What's the best way to break up with a friend?
The more I told people (other friends and co-workers) what happened to me, the more I realized that not only was I not alone, but that plenty of people have been on both side of the conversation, even as the friendship enders. Which made me think: when the time comes to end a friendship, what’s the best way to do it so that the other person is able to move on quicker and not feel so broken?
Weena Cullins, a Licensed Clinical Marriage and Family Therapist (LCMFT), says it’s important to end relationships that have become unhealthy to avoid fostering bitterness or resentment.
The first step in doing that, Cullins says, is with the truth.
“Sometimes true friends are the only people who are qualified to point out our blind spots, shortcomings and hurtful behavior. Be honest with your friend about your reasons for wanting to break up versus walking away without having the hard conversation,” says Cullins. “Your bravery just might help them develop self-awareness and make corrections for future relationships.”
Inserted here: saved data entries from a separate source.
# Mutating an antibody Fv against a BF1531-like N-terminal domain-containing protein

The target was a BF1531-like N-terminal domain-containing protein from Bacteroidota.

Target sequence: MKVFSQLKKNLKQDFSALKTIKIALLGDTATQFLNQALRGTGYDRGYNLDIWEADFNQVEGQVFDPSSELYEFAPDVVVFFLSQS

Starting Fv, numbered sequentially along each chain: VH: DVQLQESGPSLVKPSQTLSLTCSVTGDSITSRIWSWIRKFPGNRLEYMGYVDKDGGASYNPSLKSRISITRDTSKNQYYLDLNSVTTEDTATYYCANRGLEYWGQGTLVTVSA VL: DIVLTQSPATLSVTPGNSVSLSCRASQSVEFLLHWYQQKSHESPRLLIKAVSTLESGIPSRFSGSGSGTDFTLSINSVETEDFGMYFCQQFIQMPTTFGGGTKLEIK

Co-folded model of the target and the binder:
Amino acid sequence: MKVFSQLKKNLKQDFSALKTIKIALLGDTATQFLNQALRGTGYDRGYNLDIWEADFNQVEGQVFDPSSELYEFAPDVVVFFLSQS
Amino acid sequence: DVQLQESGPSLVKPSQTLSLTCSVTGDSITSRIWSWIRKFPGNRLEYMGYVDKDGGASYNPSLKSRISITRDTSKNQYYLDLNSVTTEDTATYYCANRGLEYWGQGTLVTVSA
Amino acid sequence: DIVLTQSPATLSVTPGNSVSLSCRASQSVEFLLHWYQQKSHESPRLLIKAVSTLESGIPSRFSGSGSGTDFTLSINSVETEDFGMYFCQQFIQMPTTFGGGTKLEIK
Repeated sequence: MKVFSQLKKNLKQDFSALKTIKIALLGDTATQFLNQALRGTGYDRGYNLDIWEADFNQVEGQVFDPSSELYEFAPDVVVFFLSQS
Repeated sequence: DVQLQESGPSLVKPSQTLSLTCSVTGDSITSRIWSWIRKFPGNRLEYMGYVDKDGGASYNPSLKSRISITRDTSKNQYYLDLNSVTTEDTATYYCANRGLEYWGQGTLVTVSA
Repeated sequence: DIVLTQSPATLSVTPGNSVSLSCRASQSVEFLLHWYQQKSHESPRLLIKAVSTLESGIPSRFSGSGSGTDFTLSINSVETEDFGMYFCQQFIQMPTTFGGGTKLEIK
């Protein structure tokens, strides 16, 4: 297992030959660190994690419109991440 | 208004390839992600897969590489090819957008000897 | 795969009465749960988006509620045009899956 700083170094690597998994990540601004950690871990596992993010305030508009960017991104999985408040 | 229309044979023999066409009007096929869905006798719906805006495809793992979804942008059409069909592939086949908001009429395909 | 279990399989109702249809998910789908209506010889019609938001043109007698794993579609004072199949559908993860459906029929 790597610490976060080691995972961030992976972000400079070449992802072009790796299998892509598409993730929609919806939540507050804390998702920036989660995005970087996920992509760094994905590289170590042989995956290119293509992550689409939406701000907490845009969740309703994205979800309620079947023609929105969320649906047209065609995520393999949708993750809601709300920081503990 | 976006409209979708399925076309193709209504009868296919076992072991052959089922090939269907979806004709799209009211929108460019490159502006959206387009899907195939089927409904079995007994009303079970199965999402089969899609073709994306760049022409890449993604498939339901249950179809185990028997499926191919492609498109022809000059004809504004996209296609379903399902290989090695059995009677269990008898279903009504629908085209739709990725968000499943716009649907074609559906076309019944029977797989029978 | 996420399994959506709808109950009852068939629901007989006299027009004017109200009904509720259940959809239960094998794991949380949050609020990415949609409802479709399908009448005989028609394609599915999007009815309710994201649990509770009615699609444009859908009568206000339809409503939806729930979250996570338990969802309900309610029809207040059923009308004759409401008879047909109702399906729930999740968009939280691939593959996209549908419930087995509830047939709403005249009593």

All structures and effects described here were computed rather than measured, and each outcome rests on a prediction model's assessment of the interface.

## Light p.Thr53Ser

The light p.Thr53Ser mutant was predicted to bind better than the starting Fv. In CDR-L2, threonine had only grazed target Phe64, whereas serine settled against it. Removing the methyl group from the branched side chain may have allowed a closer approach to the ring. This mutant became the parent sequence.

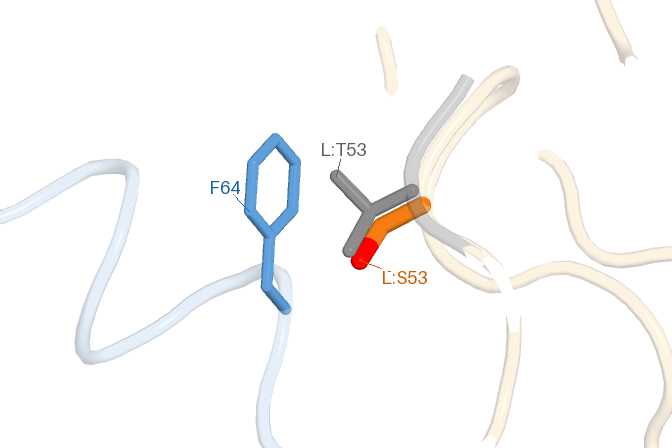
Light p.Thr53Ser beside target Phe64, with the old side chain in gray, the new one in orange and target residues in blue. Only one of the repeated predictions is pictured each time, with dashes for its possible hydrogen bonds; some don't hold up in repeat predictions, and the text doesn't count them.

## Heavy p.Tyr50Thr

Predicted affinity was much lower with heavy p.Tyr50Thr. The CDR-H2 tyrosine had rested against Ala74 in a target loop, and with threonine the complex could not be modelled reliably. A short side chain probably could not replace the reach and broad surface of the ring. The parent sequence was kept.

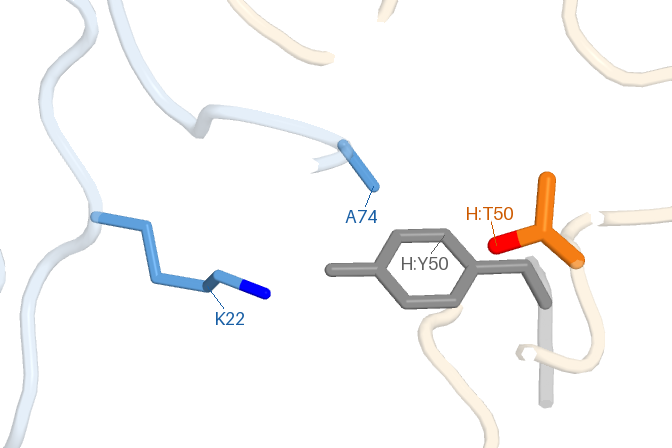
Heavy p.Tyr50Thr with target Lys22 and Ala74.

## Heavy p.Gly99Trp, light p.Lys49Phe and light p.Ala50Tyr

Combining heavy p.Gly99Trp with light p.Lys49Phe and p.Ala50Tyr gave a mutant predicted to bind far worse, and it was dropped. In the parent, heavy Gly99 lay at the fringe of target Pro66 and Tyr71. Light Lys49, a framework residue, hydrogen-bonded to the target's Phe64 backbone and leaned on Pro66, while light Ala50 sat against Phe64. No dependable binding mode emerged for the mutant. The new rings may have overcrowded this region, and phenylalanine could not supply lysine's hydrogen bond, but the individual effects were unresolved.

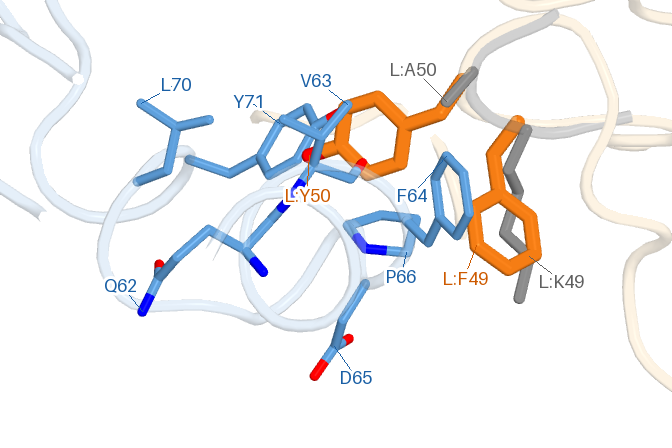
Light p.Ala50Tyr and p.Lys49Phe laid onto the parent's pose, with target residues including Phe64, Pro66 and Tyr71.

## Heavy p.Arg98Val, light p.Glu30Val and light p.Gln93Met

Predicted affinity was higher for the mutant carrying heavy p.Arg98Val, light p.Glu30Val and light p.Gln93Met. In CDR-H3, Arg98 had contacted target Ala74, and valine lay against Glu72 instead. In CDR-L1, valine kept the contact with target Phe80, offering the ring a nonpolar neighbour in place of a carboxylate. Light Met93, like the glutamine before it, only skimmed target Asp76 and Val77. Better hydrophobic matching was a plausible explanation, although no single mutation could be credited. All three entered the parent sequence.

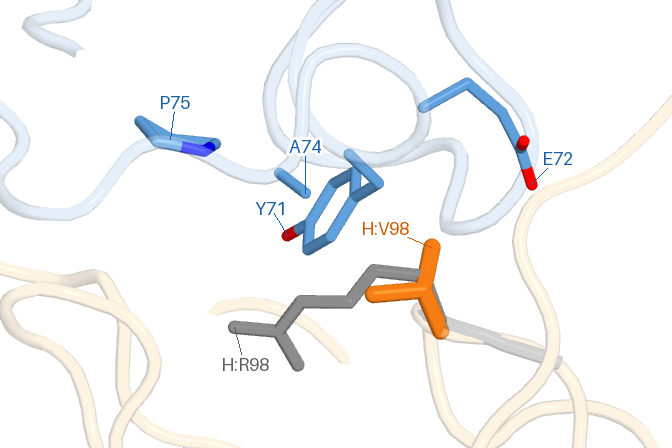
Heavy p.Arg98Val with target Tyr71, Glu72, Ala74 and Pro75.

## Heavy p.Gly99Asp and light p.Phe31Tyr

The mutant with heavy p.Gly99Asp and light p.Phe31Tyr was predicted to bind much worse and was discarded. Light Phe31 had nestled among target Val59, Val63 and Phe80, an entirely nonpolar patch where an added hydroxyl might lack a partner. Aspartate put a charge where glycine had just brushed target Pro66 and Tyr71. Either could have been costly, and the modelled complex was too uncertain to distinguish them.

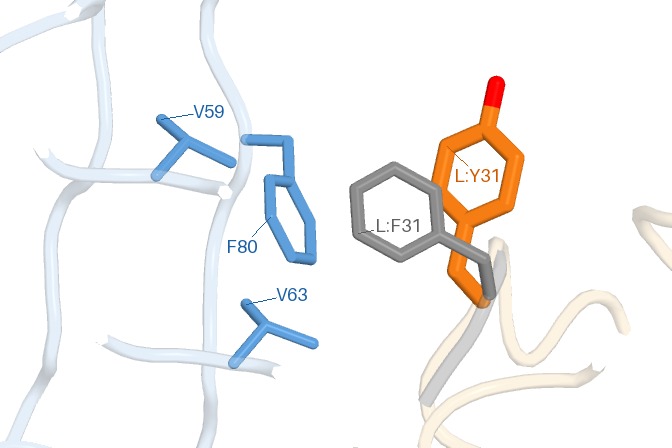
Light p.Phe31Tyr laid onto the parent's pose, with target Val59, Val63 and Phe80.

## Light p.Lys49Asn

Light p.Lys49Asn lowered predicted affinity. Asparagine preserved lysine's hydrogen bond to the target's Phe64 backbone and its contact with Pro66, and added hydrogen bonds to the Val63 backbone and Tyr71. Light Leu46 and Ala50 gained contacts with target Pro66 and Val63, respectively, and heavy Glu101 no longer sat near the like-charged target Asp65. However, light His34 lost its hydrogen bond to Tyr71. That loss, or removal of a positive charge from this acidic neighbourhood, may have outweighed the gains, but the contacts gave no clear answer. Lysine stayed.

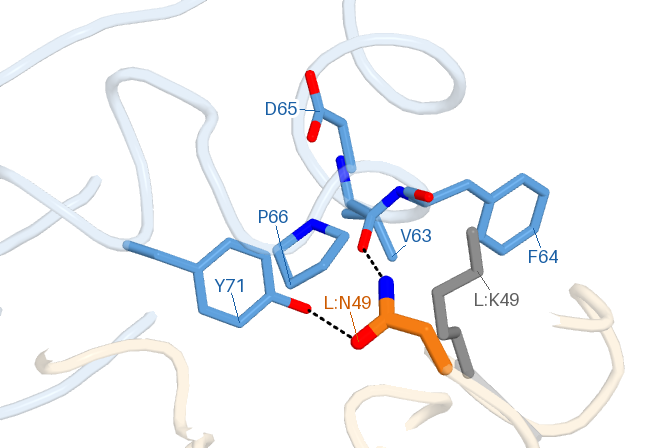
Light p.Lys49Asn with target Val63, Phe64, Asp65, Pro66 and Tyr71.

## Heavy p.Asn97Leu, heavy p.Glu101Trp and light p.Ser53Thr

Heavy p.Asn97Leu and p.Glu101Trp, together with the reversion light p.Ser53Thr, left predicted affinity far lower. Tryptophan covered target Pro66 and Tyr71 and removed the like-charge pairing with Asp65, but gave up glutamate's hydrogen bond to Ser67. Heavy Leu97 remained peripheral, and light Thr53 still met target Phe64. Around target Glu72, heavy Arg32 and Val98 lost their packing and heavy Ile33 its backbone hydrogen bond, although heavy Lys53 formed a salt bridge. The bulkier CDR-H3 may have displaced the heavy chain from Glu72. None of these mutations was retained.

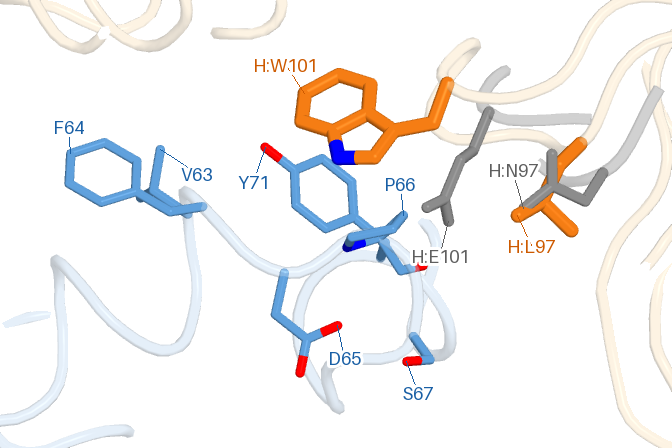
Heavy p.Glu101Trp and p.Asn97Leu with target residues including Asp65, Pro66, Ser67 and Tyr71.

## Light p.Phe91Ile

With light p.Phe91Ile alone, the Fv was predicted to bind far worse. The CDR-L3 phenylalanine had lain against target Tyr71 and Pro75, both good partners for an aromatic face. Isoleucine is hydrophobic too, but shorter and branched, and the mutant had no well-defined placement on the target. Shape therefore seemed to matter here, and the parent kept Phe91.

The other technique she suggests is talking about the bigger picture and explaining your decision.
Friendships are about the dynamic that two people help create; not just one person’s behavior.
“Friendships are about the dynamic that two people help create; not just one person’s behavior. Acknowledge your behaviors and personality traits that contributed to your decision to break off the friendship,” says Cullins. “Your friend will appreciate your objectivity and may be able to receive your feedback with a less defensive posture.”
Almost a year later, I think about that ex-best friend on a weekly basis and wonder what I did to make her want to end our friendship. While I may never get my answers, the experience has been a learning opportunity, reminding me to continue to put effort into being a good friend to those I care about in my life, and teaching me what not to do should the time come when I am the one doing the unfriending.